From the beginning of the bankruptcy, warnings were issued by protesters that Detroit was just the beginning and that, if the bankers were successful here, pensions across the country would fall victim to looting by Wall Street, with the cooperation of the federal courts. An article on the front page of the New York Times Business Day section of Feb. 26 confirmed this, beginning: “First in Detroit, then in Stockton, Calif., and now in New Jersey, judges and other top officials are challenging the widespread belief that public pensions are untouchable.”
In Stockton, the city itself did not even try to go after pension funds in its bankruptcy. It was Federal Judge Christopher Klein who attacked the California Public Employees Retirement System and “went on to cite steps that struggling cities in general should take to trim their pension costs” through the courts.

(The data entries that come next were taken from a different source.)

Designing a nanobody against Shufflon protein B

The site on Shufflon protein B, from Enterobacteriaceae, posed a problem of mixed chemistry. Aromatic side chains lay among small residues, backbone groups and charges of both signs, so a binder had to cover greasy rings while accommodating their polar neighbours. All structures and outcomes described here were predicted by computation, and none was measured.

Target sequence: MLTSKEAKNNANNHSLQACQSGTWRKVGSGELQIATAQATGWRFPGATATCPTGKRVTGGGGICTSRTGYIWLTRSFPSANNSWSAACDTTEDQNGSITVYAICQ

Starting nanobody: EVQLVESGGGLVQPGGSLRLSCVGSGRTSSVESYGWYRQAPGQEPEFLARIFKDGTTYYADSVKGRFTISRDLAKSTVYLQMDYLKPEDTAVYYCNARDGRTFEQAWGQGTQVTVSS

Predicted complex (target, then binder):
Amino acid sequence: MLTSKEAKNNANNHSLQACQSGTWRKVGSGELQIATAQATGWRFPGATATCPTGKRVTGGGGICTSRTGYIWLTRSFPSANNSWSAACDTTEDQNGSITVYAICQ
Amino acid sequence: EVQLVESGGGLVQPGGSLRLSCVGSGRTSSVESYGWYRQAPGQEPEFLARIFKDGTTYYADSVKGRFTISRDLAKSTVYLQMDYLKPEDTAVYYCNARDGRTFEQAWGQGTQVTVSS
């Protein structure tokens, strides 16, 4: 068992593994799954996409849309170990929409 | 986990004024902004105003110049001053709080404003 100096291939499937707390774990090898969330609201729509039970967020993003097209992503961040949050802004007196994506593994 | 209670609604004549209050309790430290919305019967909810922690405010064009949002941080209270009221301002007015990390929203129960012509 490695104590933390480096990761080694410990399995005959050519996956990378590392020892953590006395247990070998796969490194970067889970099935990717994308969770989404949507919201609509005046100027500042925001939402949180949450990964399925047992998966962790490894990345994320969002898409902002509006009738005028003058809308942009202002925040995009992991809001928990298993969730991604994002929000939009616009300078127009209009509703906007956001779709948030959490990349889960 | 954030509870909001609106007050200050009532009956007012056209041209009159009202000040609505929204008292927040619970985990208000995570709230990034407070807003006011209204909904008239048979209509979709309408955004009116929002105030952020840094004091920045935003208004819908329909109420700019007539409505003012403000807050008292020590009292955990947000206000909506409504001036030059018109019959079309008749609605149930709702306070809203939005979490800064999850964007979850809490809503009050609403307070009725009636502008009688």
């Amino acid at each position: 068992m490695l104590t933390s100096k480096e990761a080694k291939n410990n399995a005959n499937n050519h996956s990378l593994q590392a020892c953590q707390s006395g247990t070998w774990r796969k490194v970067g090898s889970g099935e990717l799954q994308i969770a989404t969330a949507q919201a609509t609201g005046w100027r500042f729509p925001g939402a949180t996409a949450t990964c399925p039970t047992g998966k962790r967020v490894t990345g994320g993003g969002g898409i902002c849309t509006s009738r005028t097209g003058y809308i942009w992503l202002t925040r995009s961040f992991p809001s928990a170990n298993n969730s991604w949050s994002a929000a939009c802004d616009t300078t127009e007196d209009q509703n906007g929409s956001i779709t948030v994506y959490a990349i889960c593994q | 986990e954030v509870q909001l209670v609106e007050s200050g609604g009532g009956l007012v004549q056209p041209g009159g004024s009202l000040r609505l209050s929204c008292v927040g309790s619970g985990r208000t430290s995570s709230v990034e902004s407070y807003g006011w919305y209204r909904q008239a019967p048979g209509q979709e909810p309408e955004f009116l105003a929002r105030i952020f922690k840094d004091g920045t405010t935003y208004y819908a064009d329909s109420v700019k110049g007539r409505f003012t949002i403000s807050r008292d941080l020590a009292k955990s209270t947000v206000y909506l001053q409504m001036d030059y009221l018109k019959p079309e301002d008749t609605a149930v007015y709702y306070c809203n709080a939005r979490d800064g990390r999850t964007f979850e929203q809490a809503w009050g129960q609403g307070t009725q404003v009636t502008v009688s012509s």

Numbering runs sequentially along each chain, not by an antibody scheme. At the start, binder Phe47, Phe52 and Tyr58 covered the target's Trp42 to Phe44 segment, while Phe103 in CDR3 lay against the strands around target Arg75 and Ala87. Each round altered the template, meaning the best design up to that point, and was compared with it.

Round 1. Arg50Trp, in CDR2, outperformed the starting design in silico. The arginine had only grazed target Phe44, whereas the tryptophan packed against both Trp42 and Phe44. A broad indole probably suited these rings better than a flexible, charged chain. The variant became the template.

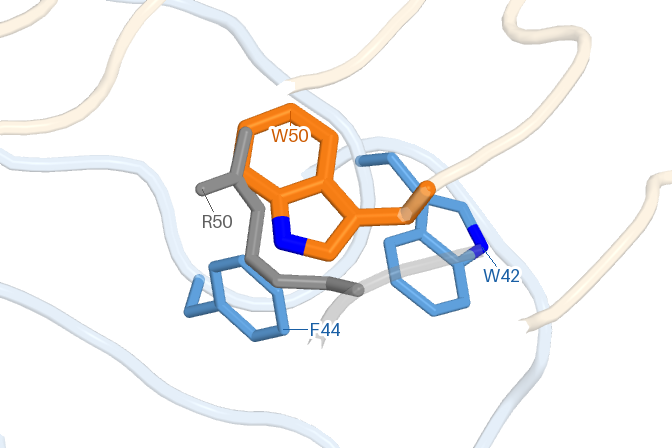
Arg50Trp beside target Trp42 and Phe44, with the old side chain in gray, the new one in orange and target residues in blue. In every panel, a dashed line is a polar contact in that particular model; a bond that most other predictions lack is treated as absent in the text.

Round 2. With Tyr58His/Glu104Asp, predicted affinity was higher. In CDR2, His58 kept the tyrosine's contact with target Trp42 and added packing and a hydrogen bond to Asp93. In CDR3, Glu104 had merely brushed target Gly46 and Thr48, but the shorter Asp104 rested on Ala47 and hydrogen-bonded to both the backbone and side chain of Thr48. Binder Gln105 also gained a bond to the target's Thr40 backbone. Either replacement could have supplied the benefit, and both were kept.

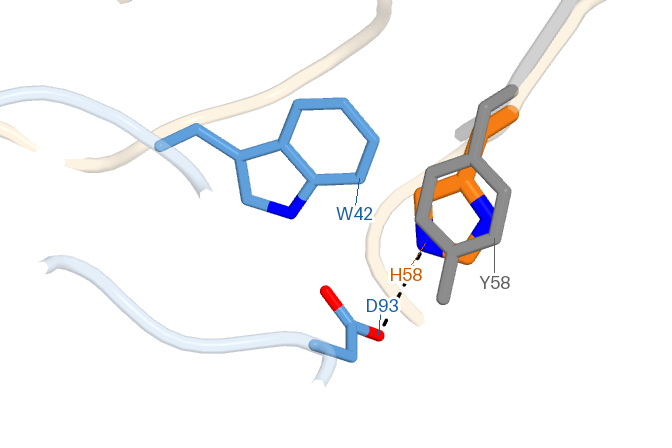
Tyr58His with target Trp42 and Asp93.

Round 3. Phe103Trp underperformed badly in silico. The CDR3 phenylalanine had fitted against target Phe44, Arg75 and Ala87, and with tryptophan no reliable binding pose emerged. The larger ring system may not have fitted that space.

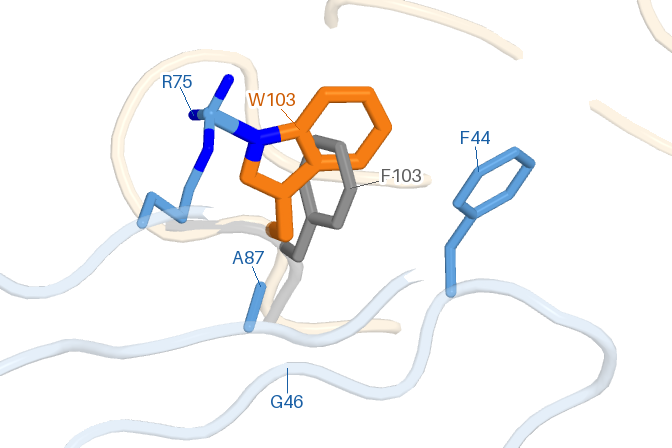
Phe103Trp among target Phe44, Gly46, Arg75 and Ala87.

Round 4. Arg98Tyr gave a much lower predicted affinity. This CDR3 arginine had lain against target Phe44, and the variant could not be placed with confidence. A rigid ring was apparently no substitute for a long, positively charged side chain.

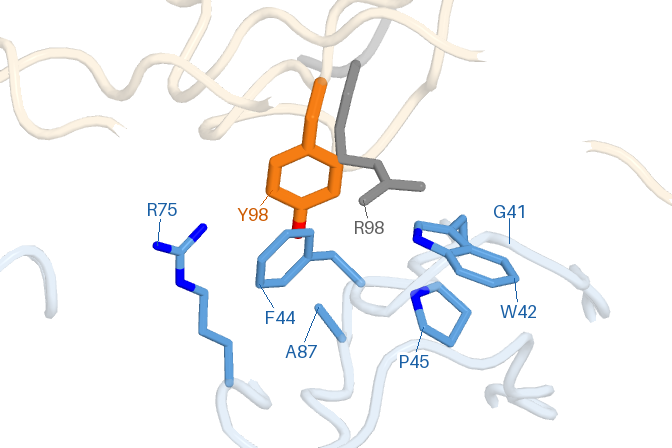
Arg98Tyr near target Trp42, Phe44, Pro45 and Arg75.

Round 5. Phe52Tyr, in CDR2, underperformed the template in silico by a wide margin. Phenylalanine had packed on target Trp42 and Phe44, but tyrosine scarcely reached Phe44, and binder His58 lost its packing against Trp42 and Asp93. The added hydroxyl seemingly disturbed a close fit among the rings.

None of the ruling class, however, will explain why cities and states are in financial crisis. The role of the biggest Wall Street banks and corporations in foisting fraudulent home loans targeting inner cities and seniors has caused a vast reduction to the tax base of many cities and towns. The federal government bailed out the banks to the tune of at least $1 trillion and took over the properties in millions of foreclosures that resulted from the criminal bankers’ actions.
These same banks also trapped many municipalities into high-interest loans and “bond swaps” that jacked up the debt. Then, when it became difficult to pay on this ballooning debt, the courts and bankers conspired to loot the one place there is still some money stored: public workers’ pension funds.
Only a massive national fightback against the banks, the corporations and their tools in government and the courts can hope to stop the destruction of pensioners and the other victims of the capitalist system.
Sole is a retired Detroit water department worker.